Ever since the first Federal Information Security Management Act report card was issued for fiscal 2003, federal chief information officers have measured the success of their cybersecurity programs by the grades they get on those annual assessments.
They spend hundreds of millions on certification and accreditation reports and other paperwork to comply with FISMA guidance from the Office of Management and Budget and the National Institute of Standards and Technology. And most receive low grades.
But do FISMA grades actually measure effective security, or are they just paperwork exercises? The person in the best position to answer that question did so in a Senate hearing a few months ago. Karen Evans, who oversees all federal information technology spending for the White House, told senators that if agencies are doing the reports solely to meet compliance requirements, then they are just a paperwork exercise. In other words, FISMA compliance is not the same as — and, many would contend, gets in the way of — effective cybersecurity.
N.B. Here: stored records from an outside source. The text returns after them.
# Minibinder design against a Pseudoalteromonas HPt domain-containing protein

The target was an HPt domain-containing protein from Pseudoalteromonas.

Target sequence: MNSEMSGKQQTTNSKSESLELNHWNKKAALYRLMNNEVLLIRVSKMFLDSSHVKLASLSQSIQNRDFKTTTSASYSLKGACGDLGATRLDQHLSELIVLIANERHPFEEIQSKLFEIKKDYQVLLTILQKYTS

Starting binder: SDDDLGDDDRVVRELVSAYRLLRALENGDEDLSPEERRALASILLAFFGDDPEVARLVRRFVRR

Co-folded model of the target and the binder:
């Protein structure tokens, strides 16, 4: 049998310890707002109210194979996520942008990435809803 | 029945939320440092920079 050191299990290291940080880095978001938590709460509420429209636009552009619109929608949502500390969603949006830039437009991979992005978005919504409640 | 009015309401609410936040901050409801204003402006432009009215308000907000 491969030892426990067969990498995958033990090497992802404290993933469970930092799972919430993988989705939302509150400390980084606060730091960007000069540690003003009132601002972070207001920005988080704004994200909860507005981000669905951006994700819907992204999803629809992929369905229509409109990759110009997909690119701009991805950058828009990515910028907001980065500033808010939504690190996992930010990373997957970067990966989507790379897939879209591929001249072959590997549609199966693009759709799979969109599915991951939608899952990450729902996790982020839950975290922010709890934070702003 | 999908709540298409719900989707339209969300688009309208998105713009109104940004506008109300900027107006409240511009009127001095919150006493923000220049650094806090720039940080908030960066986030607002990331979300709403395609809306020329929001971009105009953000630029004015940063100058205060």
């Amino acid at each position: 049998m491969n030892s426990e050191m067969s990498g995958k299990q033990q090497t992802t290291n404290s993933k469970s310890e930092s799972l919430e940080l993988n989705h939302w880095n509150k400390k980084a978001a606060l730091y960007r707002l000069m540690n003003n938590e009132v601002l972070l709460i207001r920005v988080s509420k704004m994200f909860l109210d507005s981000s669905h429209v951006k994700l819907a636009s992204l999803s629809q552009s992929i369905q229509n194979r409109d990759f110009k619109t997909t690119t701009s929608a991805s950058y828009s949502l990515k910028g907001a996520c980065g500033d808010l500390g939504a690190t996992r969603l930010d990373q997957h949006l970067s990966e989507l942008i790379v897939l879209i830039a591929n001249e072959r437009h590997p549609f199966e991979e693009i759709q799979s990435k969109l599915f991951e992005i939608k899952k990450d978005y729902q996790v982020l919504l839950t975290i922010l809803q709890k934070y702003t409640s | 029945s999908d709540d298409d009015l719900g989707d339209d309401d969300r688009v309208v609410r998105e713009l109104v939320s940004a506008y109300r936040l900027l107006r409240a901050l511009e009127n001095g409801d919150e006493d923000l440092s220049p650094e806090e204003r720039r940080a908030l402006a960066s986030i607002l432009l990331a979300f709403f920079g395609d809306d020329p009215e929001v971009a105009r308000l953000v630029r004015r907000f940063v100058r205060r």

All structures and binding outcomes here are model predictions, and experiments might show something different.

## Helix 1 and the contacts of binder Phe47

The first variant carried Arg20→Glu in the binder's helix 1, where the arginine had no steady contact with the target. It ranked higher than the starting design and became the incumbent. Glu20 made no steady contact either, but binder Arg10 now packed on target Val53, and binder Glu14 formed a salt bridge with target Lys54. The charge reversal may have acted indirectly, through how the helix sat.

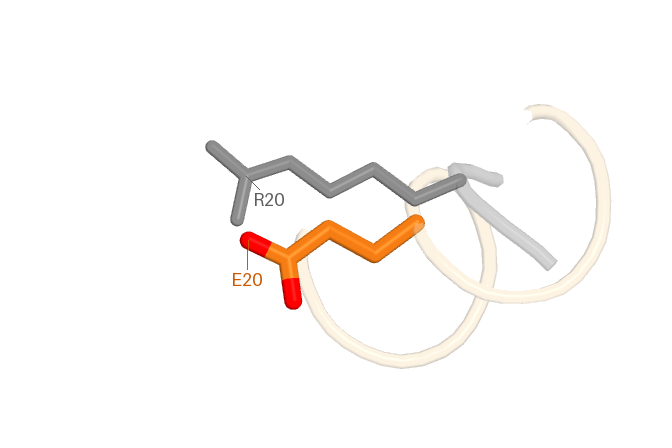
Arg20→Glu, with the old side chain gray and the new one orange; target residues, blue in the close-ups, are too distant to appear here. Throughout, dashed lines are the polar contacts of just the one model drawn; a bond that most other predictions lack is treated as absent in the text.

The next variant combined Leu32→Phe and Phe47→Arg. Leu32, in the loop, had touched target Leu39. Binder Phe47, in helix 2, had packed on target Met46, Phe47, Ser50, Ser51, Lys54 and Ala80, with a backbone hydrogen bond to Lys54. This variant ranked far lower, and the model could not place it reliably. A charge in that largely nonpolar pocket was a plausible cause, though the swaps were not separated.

To address that, the Senate drafted new legislation, with substantial input from Evans and others who understand the difference between effective security and mere compliance. The FISMA 2008 legislation is aimed at better synchronizing agency responsibilities under the law with the activities needed to maintain maximum cost-effective security of federal systems.
The most important improvements in the new law are not the ones that are most often cited. Enhanced chief information security officer authority and a step up in red team exercises can add value, but three other changes will have much greater effect, if the legislation becomes law.
1. FISMA 2008 would demand agencies buy security built into products rather than trying to add it after the fact. No single change in federal cybersecurity will have a greater effect. The Air Force proved the power of the principle with the now more than 500,000 computers the service has purchased with built-in secure configurations. The result has been savings of more than $100 million, patch delays reduced from 57 days to 72 hours, and happier users facing fewer problems.
2. The new law would require attack-based metrics, saying that agencies must demonstrate their systems are effectively protected against known vulnerabilities, attacks and exploitations. Attack-based metrics means learning the offense and using that knowledge to develop the defense.
3. And most striking of all, the measure would require agencies to reach governmentwide agreement on what those attack-based metrics must be by establishing a baseline of information security measures and controls that can be “continuously monitored through automated mechanisms.” Those words mark another stark change from the annual to triannual reviews that were common under the old law.
Together, these changes would establish a foundation for massive transformation of federal cybersecurity. They can harmonize the efforts of chief information officers and inspectors general because both will measure against the same set of attack-based metrics.
Paller is director of research at the SANS Institute.